Dvorak raised his eyebrows when he saw the chief. Or rather, he raised the one that was still mobile, giving his face a satanically lopsided look. “Good lord. Are you completely lacking in good sense?” he said. “Are you sure you want to be part of this?”

The chief nodded.

“Idiot. I wouldn’t be here if I didn’t have to.” Dvorak pivoted on his cane and limped back up the way he had come. The chief and the dep followed, so Mark went along, too, wondering as they moved slowly up the institutional, lino-and-fluorescent hall if they were going through the battered metal doors at its end. He wasn’t sure what was behind there, past the public rooms of the mortuary, and he desperately didn’t want to find out. Which, he knew, didn’t make any sense for a career cop. He had seen dead bodies before. Three. But the sight was endurable in the crime scene, with the blood and the violence attending. Maybe because the bodies didn’t seem like dead people there. They were evidence.

But laid out on a steel slab, with blue lips and black thread suturing up their cold skin… He shivered.

“Durkee?”

Mark snapped to. MacAuley was standing by one of the doorways, waiting for him. “You okay?” the deputy chief asked.

“Yes, sir,” Mark said, and he was, because he saw through the door that there was nothing in the room except the same sort of 1960s government-issue office furniture they had in the MKPD.
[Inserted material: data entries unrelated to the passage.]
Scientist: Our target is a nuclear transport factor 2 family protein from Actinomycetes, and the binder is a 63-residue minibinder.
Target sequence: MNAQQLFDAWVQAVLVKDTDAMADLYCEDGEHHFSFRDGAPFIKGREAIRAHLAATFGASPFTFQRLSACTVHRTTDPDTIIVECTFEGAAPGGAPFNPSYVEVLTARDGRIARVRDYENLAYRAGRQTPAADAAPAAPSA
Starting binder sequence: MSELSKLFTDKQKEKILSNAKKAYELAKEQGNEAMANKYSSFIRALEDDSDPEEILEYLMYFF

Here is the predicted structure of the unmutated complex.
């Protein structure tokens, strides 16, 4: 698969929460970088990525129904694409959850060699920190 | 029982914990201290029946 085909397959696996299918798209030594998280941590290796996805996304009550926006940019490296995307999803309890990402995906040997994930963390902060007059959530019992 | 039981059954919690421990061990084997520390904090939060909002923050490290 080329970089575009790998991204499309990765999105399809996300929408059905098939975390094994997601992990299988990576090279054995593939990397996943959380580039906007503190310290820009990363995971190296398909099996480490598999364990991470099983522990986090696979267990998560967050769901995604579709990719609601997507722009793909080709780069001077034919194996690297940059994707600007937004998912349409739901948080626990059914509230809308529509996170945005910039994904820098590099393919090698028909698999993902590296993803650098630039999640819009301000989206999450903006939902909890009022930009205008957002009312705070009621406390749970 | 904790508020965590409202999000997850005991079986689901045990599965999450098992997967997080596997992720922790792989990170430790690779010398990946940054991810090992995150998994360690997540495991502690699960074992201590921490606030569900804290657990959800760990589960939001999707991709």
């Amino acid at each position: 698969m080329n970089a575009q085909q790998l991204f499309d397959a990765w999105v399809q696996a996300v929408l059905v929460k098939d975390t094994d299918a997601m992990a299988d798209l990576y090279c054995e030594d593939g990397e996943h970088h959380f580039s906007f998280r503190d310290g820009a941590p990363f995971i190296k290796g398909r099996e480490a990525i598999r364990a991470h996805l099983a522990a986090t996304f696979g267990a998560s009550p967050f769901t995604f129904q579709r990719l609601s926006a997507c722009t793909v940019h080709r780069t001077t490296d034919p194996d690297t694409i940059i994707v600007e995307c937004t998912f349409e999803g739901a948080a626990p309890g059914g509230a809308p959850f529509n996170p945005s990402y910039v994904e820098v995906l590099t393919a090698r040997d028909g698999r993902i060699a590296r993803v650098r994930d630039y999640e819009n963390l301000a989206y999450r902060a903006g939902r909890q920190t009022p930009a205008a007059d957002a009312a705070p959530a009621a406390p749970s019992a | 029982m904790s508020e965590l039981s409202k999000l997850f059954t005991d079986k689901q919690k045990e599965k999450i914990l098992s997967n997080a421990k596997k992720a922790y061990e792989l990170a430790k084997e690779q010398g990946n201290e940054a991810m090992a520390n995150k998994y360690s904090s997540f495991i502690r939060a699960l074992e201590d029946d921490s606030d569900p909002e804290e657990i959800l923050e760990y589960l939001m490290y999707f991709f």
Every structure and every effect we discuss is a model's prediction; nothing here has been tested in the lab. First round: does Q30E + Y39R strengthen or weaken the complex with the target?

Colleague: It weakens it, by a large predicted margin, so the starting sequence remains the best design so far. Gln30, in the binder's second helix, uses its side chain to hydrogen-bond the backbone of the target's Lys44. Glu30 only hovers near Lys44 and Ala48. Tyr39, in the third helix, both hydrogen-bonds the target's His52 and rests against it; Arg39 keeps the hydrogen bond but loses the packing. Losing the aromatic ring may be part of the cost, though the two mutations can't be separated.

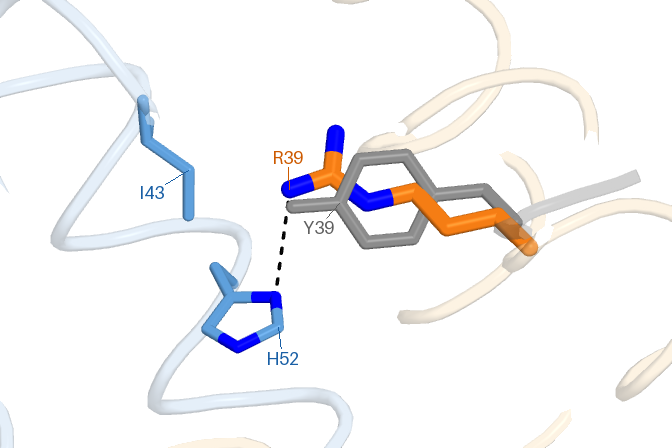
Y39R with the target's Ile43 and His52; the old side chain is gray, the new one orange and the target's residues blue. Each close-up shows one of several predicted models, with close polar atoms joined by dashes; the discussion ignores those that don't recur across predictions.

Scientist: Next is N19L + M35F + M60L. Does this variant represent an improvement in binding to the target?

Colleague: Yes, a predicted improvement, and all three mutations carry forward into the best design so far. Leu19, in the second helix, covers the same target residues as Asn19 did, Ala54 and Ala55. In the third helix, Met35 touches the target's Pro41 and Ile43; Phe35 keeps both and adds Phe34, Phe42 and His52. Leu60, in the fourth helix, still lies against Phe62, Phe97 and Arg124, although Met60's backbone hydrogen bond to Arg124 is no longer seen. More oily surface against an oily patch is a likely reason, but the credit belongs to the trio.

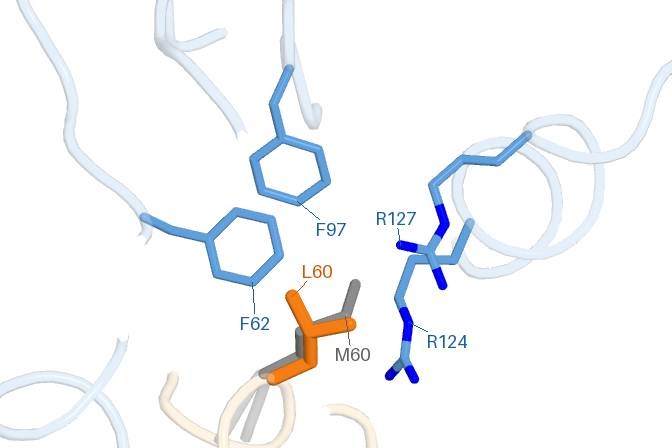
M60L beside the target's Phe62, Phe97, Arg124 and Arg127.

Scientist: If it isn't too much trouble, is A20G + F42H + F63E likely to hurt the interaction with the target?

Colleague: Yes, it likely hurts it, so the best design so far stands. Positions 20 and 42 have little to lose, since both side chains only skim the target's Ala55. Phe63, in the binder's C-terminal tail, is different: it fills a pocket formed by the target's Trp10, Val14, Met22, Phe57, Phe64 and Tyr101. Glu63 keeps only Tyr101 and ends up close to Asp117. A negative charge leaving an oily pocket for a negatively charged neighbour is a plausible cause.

There were only two chairs facing Dr. Dvorak’s obsessively neat desk, so Mark took up a stance next to the door while the chief and MacAuley made themselves as comfortable as they could.

Dvorak sat. He picked up a manila file folder and squared it on the green baize blotter in front of him. “First thing,” he said. “I am not going to show you any pictures.”

The chief nodded.

“Second thing,” the pathologist said. “As is my custom in the case of a homicide, I moved directly from the recorded autopsy to the preliminary report. Therefore, I won’t be ready to release the body until tomorrow at the earliest.”

He meant, Mark realized, that he had to finish putting the pieces that had been Mrs. Van Alstyne back together.

The ME splayed his fingers across his scarred forehead. His nails were very clean and very blunt. “I have to tell you,” he said, “this has been the most disturbing autopsy I’ve done since I started in this position.” He lowered his hand and looked at the chief. “The bulk of my work is as a pathologist. If I have more than two suspicious deaths a year, it’s a banner event. That’s what I wanted when I came here. Peaceful work in a quiet county. I never really stopped to think that sooner or later I’d be autopsing,” his voice broke sharply, “someone I know.” He looked at the chief. His pale eyes were wet.